Continuing the topic of software that we have already touched on in previous articles (
about authorship on software and
about the software registry ) I would like to talk about the processing of software products and the main issues arising from this.
It is clear that software is not something unshakable and eternal, created once and for all. And any
computer program is subject to constant doping and sawing.
We present a list of the main issues that should arise from those who are engaged in processing software.

What does recycling mean?
Recycling - the creation of a new (derivative) product based on an existing one.
Modification (a special case of processing) - any changes to them, including their translation from one programming language to another.
Adaptation - making changes that are made solely for the purpose of the functioning of the program.
As judicial practice indicates, the processing (modification) of a computer program or database refers to any changes, including the translation of such a program or database from one language to another, with the exception of adaptation, that is, changes made solely for the purpose of functioning of a computer program or database on specific technical means of the user or under control of specific user programs (see Decision on Case No. 14-476 / 2015 of 05.08.2015. AC of the Voronezh region).
OK. Who can recycle the software?
No, not the one whose hands grow from the shoulders.
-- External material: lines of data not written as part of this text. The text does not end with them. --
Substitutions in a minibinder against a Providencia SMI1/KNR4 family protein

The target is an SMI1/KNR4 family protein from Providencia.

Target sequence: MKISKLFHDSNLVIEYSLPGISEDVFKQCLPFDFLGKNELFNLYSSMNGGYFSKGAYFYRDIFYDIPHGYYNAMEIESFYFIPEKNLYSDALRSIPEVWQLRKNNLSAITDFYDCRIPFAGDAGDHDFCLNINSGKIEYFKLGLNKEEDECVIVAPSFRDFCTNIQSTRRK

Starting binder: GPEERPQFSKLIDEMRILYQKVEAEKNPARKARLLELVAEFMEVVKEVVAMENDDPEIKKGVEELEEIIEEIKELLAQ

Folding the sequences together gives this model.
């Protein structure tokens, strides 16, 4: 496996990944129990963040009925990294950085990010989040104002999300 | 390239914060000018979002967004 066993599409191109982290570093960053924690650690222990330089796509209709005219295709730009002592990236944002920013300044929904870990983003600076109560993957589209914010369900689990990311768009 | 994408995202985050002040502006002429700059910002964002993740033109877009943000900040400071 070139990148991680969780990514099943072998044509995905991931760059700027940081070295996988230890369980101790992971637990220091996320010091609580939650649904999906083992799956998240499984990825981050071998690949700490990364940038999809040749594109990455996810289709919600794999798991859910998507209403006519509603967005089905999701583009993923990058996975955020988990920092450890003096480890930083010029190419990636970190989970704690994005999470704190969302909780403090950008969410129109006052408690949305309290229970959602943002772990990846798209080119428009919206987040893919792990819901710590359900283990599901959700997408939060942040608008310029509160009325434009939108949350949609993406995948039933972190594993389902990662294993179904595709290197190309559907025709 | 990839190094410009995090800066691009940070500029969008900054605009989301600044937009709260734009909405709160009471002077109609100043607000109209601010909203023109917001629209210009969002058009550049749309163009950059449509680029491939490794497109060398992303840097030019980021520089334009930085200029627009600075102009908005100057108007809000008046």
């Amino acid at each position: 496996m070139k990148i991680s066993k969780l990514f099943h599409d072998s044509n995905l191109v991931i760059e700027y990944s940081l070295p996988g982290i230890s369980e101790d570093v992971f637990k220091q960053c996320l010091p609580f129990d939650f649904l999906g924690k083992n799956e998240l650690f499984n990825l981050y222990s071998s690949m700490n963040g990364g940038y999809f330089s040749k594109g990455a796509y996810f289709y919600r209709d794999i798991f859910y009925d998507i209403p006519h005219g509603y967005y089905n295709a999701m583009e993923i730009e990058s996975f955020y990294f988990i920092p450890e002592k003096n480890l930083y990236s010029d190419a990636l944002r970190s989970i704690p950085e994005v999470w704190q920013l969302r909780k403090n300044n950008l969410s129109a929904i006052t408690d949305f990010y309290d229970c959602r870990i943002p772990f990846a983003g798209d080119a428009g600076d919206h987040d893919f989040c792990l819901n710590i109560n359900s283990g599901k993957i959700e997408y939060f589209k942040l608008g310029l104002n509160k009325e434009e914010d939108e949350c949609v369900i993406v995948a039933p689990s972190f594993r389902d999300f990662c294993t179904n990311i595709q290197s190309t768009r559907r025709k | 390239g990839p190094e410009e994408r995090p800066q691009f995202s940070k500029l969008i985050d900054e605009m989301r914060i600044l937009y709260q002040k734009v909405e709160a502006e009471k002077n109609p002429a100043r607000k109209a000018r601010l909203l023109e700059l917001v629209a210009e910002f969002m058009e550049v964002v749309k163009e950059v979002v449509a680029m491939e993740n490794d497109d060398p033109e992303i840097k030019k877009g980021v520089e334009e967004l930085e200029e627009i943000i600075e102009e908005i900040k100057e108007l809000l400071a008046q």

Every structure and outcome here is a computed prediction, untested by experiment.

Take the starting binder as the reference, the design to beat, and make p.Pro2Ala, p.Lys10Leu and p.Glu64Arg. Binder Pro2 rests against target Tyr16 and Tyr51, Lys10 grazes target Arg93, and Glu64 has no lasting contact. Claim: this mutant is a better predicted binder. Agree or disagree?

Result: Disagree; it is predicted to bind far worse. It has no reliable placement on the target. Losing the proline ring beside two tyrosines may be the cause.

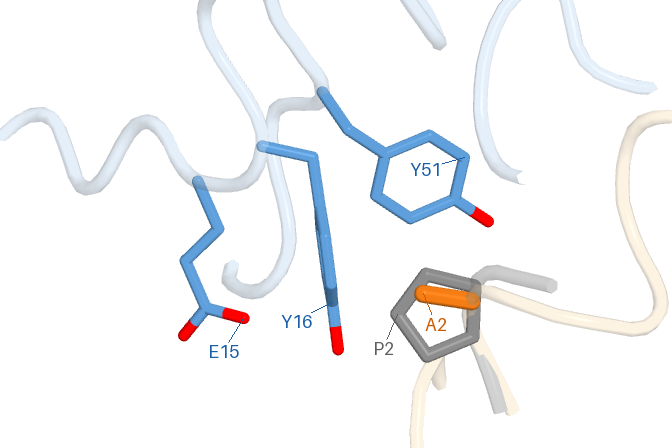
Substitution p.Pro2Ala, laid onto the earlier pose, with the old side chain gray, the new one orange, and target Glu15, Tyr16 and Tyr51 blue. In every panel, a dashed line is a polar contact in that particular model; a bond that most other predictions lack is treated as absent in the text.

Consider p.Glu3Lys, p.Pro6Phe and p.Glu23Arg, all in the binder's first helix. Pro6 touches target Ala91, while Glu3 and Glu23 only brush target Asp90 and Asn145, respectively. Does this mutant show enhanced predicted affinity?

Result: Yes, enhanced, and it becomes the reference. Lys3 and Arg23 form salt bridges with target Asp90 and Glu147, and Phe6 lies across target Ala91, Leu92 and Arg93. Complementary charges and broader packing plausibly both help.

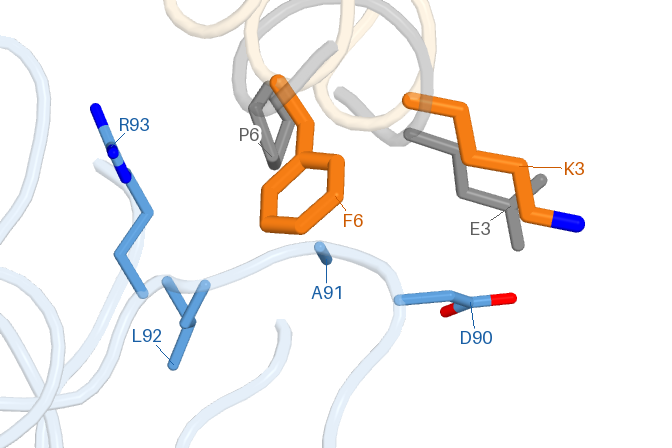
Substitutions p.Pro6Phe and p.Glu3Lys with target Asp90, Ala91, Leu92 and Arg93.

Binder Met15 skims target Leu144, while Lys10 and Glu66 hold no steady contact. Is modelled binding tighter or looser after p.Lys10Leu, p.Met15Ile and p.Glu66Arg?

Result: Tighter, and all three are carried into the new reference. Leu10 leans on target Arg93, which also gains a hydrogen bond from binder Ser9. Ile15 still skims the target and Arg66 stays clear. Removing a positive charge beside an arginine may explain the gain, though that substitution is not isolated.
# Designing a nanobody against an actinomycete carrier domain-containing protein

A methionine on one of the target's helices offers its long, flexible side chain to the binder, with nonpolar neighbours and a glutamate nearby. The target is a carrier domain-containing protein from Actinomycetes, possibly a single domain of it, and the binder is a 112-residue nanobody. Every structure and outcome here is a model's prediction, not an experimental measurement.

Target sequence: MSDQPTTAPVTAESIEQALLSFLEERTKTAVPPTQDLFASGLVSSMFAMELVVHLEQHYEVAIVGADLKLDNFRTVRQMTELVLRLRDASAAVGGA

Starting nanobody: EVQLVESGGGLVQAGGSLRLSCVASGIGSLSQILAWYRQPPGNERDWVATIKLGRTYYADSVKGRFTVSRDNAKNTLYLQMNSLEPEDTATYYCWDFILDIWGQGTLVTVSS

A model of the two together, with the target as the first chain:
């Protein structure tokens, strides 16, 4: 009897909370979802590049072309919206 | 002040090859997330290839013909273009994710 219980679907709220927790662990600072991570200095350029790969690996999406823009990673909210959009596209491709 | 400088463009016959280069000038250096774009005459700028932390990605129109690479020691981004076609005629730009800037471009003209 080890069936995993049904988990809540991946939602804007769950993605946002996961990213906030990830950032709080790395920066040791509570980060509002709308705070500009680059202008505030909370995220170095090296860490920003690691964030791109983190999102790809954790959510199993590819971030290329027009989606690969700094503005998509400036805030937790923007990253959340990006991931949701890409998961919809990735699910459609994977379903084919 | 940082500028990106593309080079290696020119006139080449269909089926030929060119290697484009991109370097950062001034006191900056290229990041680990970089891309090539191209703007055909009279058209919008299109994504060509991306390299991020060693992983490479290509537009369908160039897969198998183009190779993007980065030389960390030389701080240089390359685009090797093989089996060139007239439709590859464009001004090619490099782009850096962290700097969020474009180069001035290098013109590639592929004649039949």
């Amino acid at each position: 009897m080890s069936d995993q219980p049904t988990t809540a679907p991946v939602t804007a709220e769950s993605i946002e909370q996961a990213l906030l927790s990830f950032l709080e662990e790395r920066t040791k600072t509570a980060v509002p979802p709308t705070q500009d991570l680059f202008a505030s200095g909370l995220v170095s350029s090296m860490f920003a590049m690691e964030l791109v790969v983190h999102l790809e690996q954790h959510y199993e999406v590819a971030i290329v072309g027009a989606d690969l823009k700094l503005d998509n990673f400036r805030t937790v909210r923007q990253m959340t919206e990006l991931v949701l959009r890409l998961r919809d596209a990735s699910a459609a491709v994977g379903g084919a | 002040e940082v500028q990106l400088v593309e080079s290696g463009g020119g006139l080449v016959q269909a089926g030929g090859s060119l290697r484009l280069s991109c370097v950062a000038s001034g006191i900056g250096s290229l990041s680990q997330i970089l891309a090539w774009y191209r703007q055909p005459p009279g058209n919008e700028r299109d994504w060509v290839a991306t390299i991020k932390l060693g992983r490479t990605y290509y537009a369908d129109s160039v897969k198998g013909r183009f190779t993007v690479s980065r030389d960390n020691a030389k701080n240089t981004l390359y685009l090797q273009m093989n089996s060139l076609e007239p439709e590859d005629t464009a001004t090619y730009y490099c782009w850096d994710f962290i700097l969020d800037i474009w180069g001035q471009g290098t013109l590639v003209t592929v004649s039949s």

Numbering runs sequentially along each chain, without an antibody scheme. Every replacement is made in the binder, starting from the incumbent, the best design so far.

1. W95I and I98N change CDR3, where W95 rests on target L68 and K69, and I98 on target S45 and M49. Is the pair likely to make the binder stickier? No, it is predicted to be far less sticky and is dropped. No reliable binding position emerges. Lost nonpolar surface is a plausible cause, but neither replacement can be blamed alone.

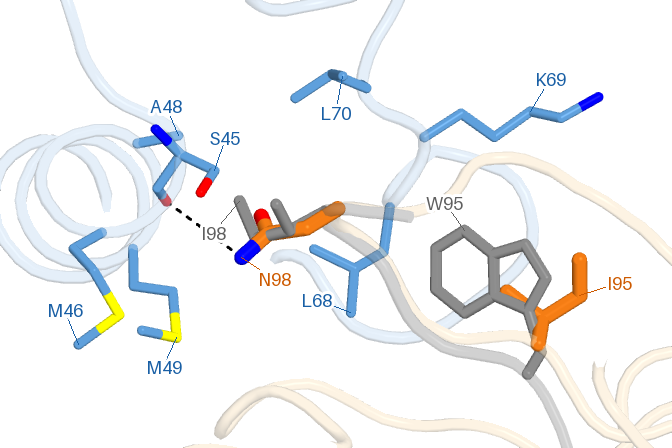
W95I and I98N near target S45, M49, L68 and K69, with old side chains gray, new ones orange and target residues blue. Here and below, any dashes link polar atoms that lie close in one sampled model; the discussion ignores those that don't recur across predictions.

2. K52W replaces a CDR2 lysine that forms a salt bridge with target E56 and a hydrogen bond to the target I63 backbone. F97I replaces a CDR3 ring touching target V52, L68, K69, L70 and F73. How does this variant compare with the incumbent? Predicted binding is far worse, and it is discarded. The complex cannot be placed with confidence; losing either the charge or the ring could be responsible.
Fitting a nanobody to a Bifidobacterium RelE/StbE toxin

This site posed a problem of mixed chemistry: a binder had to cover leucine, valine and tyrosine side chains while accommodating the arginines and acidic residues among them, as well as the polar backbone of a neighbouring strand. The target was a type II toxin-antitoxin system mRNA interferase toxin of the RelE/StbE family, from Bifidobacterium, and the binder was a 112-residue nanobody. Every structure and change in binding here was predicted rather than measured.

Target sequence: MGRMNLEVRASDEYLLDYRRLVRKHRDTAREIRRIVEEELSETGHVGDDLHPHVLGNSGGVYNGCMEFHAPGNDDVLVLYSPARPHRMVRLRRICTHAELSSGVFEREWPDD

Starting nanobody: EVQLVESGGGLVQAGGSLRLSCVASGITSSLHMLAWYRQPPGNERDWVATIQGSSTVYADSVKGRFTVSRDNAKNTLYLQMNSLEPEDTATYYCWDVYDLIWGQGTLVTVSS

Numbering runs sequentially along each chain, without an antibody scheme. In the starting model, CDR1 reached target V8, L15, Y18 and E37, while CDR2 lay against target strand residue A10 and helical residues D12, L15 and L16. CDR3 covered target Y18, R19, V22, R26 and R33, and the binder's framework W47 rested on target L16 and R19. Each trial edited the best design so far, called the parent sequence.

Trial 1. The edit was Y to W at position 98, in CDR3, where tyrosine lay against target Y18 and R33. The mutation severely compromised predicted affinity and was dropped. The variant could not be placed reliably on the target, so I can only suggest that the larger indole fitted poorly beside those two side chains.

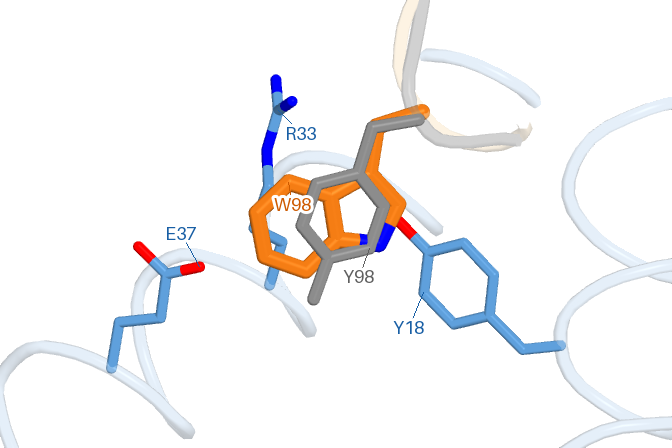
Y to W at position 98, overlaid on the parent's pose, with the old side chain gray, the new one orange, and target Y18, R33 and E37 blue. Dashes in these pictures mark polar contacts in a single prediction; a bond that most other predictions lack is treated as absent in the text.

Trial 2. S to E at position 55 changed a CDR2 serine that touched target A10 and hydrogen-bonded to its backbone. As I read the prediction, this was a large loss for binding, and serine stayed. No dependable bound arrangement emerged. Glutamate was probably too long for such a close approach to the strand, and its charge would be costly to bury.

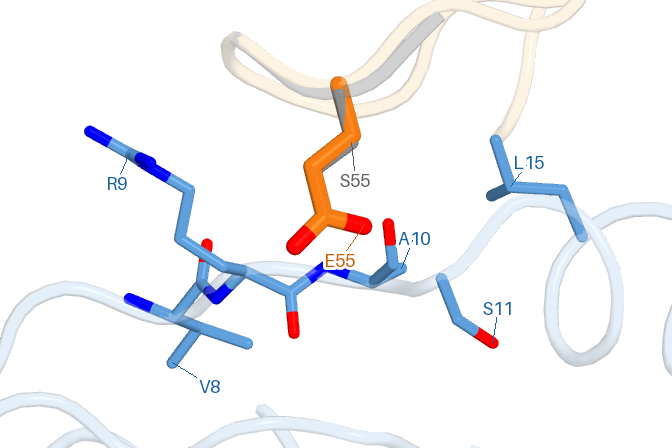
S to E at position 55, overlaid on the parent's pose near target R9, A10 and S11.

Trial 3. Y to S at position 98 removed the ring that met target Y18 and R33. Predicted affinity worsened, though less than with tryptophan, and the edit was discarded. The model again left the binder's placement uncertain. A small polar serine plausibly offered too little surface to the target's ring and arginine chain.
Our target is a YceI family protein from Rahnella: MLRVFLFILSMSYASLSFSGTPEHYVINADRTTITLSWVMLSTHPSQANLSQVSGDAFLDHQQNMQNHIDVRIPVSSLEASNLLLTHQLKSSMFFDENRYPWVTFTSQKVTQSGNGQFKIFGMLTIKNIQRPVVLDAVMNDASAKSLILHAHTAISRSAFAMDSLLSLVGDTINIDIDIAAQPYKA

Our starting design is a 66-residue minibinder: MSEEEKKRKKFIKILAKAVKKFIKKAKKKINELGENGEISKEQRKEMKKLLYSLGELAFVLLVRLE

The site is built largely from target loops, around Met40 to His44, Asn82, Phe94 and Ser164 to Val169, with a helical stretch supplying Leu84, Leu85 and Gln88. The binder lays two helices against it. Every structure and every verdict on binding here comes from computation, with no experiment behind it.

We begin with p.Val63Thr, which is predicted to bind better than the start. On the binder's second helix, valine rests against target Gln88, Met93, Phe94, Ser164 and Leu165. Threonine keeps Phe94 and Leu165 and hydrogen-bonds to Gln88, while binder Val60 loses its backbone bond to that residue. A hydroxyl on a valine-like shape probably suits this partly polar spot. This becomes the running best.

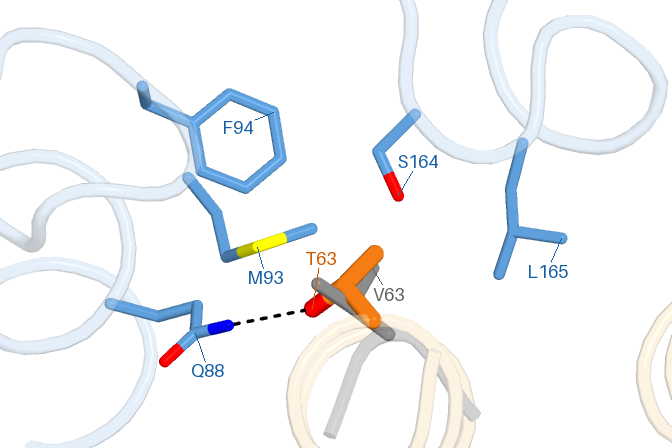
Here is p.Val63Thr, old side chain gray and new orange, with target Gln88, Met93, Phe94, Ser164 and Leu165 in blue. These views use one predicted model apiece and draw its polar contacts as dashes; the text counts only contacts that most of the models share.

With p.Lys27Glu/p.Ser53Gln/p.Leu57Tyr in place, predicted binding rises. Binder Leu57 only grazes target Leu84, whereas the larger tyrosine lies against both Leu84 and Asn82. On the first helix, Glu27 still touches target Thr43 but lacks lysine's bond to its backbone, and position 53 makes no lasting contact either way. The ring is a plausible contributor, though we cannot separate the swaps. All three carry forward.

Only its holder or a person authorized by the holder for such processing (obtained appropriate rights). It is worth paying attention to the fact that processing software without the permission of the copyright holder is a violation of exclusive rights.
In court practice it is expressly stated that changes are allowed with the consent of the author (copyright holder), which must be expressly stated. In the absence of evidence that consent has been expressly expressed, it is not considered obtained.
Super. I have rights to this software. What's next?
So, you have obtained the right to use the software under a license agreement, now check whether you can recycle it.
The right to process a work as one of the ways to use the result of intellectual activity may be transferred among other powers within the framework of the transfer of rights under an agreement on the alienation of an exclusive right in full (article 1234 of the Civil Code of the Russian Federation) or granted under a license agreement (article 1235 of the Civil Code of the Russian Federation), and can also proceed on the grounds established by law without concluding an agreement with the right holder (Article 1241 of the Civil Code of the Russian Federation).
')
Therefore, if you received the rights to the software under a license (sublicense) contract, be sure to check whether you have the rights to process (modify) the product.
So in one of the cases the court indicated
“... clause 1.4 of the contract provides that any special changes, translations or processing of the source code of the software product do not give the Licensee the right to sell, license, distribute in any form of the source code or part of it. The creation of other products based on this software product or the use of the source code is prohibited ”(Resolution of September 11, 2015 in case No. 38-2216 / 2014).
Accordingly, the use of the software by methods not expressly provided for in the agreement is a violation of exclusive rights.
And if you really want?
We have repeatedly said that the computer program is protected as a literary work - as a specific set of characters. But any programmer can rewrite the code while retaining the very idea of the object of intellectual property.
For example, an online calculator was developed, and after a while a similar product appears on another site.
The author of the original object files a lawsuit demanding to recognize the violation of his rights, but the court, after having examined the claims, refuses. And motivates this as follows.
"... the texts are similar in the sense that they have:
a) the same purpose;
b) identical active script (computing unit);
c) identical markup codes on the HTML site, where it is required to ensure interaction with the active script;
d) various markup codes in the HTML language, where it is connected with the task of constants (prices and work) and the definition of the appearance of the application (color scheme, cell sizes of tables, etc.).
These texts were not developed independently, but one of them was obtained by processing the other. There is reason to assume that sample No. 2 was obtained by processing sample No. 1, and not vice versa.
These texts do not contain any non-standard, copyright decisions that would differ them from other developments. All operations were performed in a standard way, and all the techniques used were repeatedly described in publicly available web-programming textbooks (case No. A40-164273 / 2012).
True in the cassation instance the decision was canceled.
And if only adapt?
Adaptation does not create a new work and does not imply significant changes. Therefore, the law allows for adaptation without the permission of the copyright holder and without paying him any additional remuneration.
In this way,
- Before making changes to the software (of which you are not the copyright holder), look at whether this refers to recycling or adaptation.
- If you received the rights to the software under a license agreement, be sure to check that you have rights for processing.
- If you are the legal owner of the software, you can adapt for free and without permission of the copyright holder.
On this we have, for now, everything. Merry false Friday!